L'Organisation pour la sécurité et la coopération en Europe publie un rapport sur la liberté d'expression sur internet.
Il est rendu public moins de deux mois après celui rédigé par le rapporteur spécial des Nations Unies sur ce sujet, dont la conclusion essentielle était de "prier instamment les Etats d'abroger ou de modifier les lois de propriété intellectuelle actuelles qui permettent que des utilisateurs soient déconnectés de l'accès à internet, et de s'abstenir d'adopter de telles lois..". Autant dire que la loi Hadopi était directement visée, puisqu'elle permet de suspendre l'accès internet de ceux qui auraient opéré des téléchargements illégaux.
Le rapport de l'OSCE va dans le même sens, en se livrant à une analyse comparative des différentes législations, à partir de questionnaires envoyés aux Etats membres.
A la question de savoir si la loi interne autorise les restrictions d'accès à internet, la France répond de maniËre positive, comme l'Azerbaïdjan, la Lettonie, la Lituanie, le Portugal, le Turkménistan et l'Ukraine. En revanche, 39 pays ne disposent pas d'une telle législation et 10 n'ont pas répondu à la question.
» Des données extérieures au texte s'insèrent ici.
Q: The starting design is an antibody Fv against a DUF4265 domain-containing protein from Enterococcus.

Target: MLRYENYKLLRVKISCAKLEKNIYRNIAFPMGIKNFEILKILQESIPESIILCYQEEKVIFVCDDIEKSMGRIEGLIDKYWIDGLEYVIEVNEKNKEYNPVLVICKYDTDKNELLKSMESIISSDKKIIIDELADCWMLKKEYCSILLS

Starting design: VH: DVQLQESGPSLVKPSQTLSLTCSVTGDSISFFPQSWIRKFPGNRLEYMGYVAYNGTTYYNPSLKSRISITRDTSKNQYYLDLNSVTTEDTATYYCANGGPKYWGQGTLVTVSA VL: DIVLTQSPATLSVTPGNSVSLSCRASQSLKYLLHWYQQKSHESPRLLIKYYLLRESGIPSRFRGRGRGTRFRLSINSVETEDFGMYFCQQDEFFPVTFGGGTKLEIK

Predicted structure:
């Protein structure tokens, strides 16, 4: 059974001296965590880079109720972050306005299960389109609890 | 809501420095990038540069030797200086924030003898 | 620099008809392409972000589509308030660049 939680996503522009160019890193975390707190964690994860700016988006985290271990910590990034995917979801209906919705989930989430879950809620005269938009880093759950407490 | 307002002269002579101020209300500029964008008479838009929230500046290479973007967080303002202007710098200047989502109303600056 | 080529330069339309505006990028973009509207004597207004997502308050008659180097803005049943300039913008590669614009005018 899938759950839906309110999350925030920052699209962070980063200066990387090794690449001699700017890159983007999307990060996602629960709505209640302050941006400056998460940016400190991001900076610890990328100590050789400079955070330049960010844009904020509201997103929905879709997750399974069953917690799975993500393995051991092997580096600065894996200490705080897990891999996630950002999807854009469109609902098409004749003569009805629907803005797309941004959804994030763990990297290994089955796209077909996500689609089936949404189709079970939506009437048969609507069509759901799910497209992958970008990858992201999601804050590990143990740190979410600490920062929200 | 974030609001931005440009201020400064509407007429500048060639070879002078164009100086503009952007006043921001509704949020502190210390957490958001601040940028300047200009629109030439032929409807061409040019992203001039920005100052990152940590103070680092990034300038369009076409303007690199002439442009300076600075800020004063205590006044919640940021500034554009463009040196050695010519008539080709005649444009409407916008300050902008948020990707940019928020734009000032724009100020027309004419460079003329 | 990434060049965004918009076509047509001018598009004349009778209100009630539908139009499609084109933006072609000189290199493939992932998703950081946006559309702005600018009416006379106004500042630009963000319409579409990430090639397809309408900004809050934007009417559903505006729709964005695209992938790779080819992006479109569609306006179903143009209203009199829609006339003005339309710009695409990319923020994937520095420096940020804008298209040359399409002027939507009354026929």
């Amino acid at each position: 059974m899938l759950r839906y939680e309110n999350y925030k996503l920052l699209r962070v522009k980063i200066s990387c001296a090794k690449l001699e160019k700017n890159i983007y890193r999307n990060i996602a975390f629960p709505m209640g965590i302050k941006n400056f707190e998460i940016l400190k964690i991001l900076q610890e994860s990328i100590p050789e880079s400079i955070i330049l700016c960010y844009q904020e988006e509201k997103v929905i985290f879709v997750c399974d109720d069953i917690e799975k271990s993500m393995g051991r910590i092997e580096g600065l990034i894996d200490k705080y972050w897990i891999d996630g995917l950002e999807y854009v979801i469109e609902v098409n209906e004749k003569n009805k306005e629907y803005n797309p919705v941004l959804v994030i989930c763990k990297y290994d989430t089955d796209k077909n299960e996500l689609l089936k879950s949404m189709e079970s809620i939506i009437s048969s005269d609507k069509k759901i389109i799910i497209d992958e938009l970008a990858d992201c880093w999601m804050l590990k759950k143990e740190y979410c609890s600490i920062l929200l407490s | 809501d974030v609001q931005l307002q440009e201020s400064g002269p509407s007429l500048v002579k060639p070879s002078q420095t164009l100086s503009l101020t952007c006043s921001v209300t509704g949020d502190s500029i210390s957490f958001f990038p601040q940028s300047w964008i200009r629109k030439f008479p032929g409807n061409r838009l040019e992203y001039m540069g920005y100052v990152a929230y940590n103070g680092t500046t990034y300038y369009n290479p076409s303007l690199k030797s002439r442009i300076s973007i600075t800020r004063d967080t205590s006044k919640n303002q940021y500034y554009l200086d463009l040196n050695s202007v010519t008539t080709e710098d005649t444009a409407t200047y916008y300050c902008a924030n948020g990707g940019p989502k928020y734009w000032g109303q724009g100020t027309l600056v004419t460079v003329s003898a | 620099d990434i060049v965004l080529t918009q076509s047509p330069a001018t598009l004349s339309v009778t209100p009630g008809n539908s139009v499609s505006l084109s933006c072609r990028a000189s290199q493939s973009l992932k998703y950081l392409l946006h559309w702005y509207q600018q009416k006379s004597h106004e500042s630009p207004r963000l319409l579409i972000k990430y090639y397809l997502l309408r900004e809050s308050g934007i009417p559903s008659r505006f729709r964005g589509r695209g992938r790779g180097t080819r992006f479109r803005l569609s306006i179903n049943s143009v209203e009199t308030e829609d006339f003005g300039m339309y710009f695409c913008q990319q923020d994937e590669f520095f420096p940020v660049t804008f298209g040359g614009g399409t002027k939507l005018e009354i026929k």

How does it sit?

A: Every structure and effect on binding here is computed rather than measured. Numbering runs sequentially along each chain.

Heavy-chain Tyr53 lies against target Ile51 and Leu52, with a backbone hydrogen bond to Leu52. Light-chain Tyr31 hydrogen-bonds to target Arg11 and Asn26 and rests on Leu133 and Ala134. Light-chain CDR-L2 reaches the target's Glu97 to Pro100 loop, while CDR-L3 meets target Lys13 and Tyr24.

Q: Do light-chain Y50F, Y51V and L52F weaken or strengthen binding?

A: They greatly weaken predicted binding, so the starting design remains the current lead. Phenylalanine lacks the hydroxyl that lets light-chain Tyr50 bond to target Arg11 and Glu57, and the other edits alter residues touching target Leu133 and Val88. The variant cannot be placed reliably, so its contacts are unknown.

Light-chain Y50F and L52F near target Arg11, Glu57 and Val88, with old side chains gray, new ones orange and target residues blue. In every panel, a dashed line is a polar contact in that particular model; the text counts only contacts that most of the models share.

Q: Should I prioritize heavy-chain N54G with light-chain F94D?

Bien entendu, les autorités françaises ont pris soin de préciser que, selon la loi Hadopi, la suspension de l'accès à internet n'intervient qu'après plusieurs avertissements, et à la suite d'une décision de justice. Le système français reprend ainsi le principe de la "riposte graduée", largement débattu en matière de lutte contre le piratage et la protection des droits d'auteurs sur internet.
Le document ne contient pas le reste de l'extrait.